The Kazakh National Security Committee (KNB), whose agents seized Yesergepov, said in a statement that the editor was being investigated for allegedly disclosing state secrets, a crime punishable by up to three years in prison. Yesergepov's newspaper had published two internal KNB memos marked classified alongside an article about a criminal case. The November 21 article (headlined "Who Rules the Country – the President or the KNB?") said the head of the agency's Zhambyl regional office had tried to influence a local prosecutor and judge in a tax case involving a local distillery.
Yesergepov was being treated for hypertension at the Cardiology Institute in Almaty, the Kazakh Service of the U.S. government-funded Radio Free Europe/Radio Liberty (RFE/RL) reported.
"Snatching a journalist from his hospital bed and keeping him incommunicado like a dangerous criminal does not become the nation soon to lead the Organization for Security and Co-operation in Europe – the region's top human rights monitoring body," said CPJ Europe and Central Asia Program Coordinator Nina Ognianova. "Yesergepov must be immediately released."
A KNB press release said the editor had not responded to earlier summonses seeking to question him. The KNB did not say whether it was providing medical care for Yesergepov, who reportedly suffers from a chronic condition that requires medication.

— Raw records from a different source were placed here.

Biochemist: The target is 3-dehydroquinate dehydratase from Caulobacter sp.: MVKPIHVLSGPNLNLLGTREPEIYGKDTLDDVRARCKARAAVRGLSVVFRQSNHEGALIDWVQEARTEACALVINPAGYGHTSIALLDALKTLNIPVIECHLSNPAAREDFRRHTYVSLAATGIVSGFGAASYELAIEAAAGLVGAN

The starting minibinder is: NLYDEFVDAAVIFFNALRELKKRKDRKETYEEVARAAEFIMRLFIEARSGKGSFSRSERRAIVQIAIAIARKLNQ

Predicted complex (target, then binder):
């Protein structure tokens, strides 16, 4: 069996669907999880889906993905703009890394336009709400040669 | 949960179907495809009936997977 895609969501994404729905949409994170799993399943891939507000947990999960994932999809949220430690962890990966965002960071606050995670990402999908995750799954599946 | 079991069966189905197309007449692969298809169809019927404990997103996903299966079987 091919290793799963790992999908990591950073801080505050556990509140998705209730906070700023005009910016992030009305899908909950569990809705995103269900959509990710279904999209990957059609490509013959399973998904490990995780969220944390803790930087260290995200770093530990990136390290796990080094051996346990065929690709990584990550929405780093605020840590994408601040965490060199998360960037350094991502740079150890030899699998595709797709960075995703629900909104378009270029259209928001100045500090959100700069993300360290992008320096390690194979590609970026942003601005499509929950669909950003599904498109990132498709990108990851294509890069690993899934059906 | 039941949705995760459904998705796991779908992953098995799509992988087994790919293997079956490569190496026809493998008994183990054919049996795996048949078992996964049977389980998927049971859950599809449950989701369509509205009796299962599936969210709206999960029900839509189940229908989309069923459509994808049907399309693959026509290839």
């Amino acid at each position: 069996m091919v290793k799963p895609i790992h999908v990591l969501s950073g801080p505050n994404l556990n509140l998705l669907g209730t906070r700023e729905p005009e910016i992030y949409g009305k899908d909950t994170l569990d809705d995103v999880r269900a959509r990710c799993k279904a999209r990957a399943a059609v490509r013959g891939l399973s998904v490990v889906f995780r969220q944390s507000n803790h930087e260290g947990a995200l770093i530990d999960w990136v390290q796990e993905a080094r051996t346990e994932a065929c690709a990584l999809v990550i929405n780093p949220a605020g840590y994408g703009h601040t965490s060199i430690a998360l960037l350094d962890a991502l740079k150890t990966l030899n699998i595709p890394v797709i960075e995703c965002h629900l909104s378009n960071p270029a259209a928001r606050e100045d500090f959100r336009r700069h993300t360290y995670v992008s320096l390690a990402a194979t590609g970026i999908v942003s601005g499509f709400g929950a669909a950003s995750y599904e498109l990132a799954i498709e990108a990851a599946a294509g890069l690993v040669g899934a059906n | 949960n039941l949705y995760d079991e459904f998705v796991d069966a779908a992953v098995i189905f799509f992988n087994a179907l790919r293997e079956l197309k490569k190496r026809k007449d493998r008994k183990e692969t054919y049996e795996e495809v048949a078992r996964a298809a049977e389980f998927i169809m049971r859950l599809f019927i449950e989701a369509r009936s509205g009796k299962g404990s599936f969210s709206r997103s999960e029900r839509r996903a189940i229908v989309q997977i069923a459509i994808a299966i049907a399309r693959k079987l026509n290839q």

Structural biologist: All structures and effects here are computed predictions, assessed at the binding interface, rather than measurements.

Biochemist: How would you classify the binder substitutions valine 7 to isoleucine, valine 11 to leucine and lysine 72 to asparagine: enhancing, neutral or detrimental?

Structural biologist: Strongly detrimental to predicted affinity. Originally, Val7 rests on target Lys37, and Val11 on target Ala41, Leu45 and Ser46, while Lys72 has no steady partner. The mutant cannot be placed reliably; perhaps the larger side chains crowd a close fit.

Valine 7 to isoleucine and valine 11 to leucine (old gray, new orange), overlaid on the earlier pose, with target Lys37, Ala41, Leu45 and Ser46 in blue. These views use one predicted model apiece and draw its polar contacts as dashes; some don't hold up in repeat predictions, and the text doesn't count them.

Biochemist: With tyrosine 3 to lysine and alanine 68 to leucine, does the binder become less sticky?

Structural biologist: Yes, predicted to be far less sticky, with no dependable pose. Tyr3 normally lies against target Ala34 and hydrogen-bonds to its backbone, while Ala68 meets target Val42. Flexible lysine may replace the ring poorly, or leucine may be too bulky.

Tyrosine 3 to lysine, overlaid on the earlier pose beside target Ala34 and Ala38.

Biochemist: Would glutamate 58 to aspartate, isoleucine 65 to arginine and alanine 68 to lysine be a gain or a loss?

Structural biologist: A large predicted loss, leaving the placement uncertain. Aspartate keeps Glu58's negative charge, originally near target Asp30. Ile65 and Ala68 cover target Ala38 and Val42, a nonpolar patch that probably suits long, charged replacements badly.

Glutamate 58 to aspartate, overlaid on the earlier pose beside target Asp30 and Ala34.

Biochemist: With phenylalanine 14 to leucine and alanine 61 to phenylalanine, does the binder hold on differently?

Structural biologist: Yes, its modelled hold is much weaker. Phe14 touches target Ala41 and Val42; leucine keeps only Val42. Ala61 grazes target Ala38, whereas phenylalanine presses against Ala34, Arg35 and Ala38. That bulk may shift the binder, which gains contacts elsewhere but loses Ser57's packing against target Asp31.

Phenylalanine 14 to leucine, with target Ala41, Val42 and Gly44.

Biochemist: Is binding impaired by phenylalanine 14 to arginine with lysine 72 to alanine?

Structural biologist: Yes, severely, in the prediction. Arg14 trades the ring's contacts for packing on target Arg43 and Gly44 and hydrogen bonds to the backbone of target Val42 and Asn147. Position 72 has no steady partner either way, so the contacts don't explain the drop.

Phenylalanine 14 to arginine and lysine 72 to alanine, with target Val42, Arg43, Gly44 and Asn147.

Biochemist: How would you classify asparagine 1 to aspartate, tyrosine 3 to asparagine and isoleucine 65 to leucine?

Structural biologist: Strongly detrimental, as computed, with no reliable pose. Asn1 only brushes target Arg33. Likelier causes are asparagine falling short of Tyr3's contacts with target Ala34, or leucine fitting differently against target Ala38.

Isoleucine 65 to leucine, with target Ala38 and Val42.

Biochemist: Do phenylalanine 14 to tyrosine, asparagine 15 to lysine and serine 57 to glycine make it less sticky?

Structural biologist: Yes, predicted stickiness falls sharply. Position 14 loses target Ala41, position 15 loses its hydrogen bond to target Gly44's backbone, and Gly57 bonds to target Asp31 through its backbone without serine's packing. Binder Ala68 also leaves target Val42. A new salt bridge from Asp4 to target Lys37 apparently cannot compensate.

Raushan Yesergepova told RFE/RL that the officers did not inform hospital staff where they were taking her husband or why he was being detained. Colleagues later learned from the KNB's Almaty office that the editor was considered a suspect in a criminal case. He was taken to the Zhambyl regional office in southern Kazakhstan for interrogation, and family members have been barred from seeing him, said Rozlana Taukina, director of the Almaty-based press freedom group Journalists in Danger.
"The KNB abducted Yesergepov from the hospital, did not let him inform his family and doctors, and now deny visitation rights to his family," Taukina told CPJ.
In December, KNB agents looking for leaked documents searched the Alma-Ata Info newsroom and confiscated seven computer hard drives, Taukina said.